Of Gods and Women

Ashley Goldberg

The Bushman and I walked side by side, both of us outfitted in our Sunday best, his patchwork beard of auburn and grey was so long that it covered the burgundy tie his wife had picked out for him. I kept thinking that if he tucked it into his shirt it would look like his chest hair had connected itself to his face.

We trailed The Bushman's wife and daughter who were trying to maintain polite conversation with my parents. The Bushman and I had come to know each other well in the past six months—often at the breakfast table after I stumbled down from his daughter's bedroom, racoon-eyed and half-naked.

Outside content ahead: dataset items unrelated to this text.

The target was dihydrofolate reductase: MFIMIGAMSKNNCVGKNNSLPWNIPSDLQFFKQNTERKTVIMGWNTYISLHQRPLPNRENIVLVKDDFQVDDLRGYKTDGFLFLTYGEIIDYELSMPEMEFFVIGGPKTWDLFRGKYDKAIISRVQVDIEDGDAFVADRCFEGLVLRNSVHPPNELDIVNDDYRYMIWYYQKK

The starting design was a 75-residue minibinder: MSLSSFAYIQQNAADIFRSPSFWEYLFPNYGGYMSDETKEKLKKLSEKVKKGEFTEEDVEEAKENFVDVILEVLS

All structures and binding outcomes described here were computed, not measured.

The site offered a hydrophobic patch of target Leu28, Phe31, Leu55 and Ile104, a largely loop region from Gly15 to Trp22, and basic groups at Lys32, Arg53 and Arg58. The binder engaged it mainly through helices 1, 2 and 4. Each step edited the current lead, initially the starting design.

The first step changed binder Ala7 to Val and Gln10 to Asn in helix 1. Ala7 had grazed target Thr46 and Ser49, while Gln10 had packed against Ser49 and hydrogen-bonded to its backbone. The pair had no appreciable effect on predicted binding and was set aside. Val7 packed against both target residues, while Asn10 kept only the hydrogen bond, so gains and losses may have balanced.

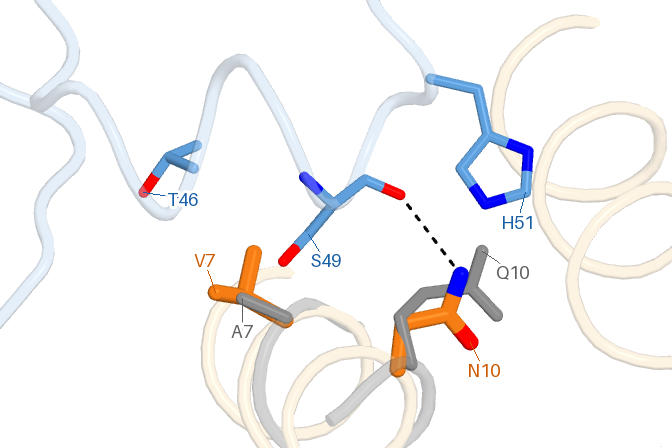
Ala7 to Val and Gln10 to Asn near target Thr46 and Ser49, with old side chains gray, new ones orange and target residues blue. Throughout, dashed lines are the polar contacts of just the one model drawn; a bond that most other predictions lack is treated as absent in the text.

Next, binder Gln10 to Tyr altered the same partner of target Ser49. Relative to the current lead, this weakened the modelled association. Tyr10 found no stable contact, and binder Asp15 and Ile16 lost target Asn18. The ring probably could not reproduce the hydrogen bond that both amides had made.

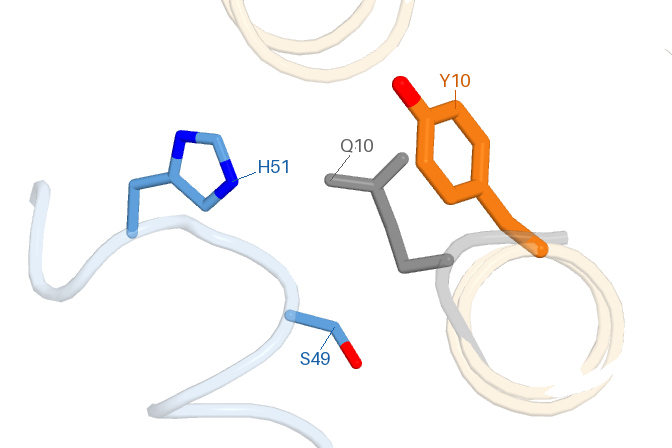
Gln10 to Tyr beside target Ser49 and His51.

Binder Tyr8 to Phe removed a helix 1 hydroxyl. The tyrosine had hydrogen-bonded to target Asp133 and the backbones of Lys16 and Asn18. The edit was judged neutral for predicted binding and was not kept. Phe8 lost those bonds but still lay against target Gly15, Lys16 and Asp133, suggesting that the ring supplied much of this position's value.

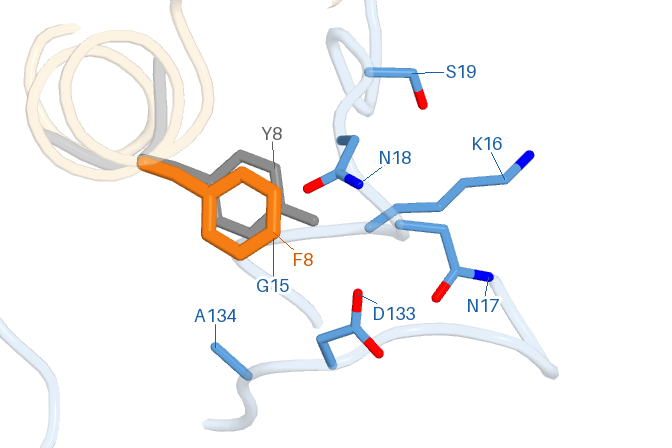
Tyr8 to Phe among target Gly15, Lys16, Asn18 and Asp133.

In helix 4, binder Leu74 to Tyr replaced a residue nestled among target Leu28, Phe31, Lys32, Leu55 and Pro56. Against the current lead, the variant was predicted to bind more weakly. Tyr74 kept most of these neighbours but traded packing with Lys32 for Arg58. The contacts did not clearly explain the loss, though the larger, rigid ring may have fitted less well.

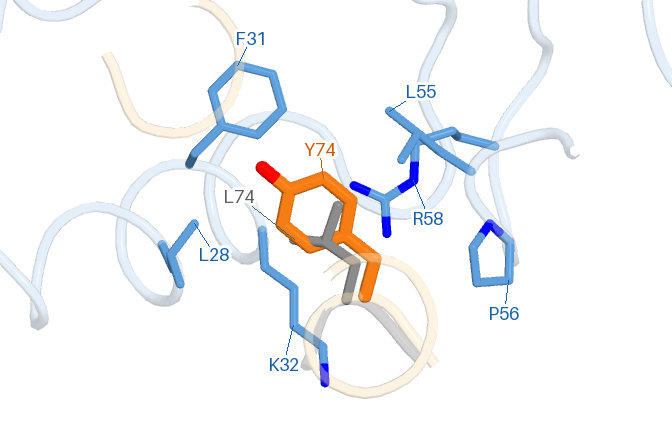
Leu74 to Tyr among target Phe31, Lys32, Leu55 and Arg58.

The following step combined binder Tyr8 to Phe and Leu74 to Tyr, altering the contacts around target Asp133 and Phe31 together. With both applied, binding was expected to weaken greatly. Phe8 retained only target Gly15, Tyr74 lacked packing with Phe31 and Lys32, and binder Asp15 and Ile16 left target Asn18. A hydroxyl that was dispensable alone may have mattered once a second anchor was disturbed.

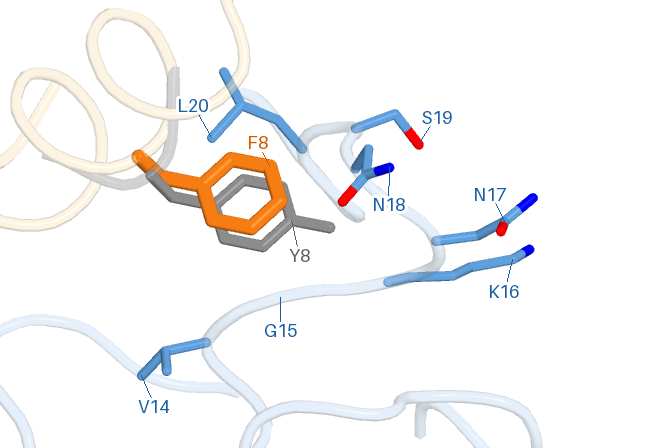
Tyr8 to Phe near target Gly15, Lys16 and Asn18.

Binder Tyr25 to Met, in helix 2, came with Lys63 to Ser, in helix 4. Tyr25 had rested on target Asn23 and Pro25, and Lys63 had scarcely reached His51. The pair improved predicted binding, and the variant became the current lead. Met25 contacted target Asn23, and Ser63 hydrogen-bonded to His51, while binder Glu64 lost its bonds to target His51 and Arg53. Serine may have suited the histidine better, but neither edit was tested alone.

‘Overhung?’ he would ask with globules of bacon grease dripping from his beard.

‘You know what you need? Hair of the dog,’ he would say as he carved a long slit of a smile into the thickets on his face, before waving me over and piling a mound of bacon rashers on to a plate.

‘What was it like having your dad teach at your school?’ I asked.

‘It was terrible,’ she replied. ‘I was teased mercilessly, everyone called him The Bushman.’

Our recently polished dress shoes clicked rhythmically against the pavement as he and I discussed the idea of god and religion.

‘I think people should be able to believe whatever they want,’ I said. ‘My concern is when they start to preach their beliefs and force them upon others.’

‘There was a girl in our class who's a Born Again Christian. She once chastised me for swearing when I said shit,’ I said.

‘What? Shit's not a swearword!’ responded The Bushman.

‘That's what I said,’ I replied, smiling gladly.

‘Stupid cunts,’ he said with a jocular laugh.

Born in Germany, The Bushman was fluent in both German and French, though his gruff Australian colloquialisms and heavy use of expletives would never make anyone suspect as much.

He maintained an active political voice—his passionate leftist rants against the draconian policies of the government were often published in nationally distributed newspapers. He bounced around the public system teaching for twenty years before opening up his own school for troubled youths hailing from environments of violence and abuse. He brought them in thrashing and full of rage, he let them exhaust themselves against his unwavering patience and then blanketed them with security, education and the knowledge that they were worth a damn.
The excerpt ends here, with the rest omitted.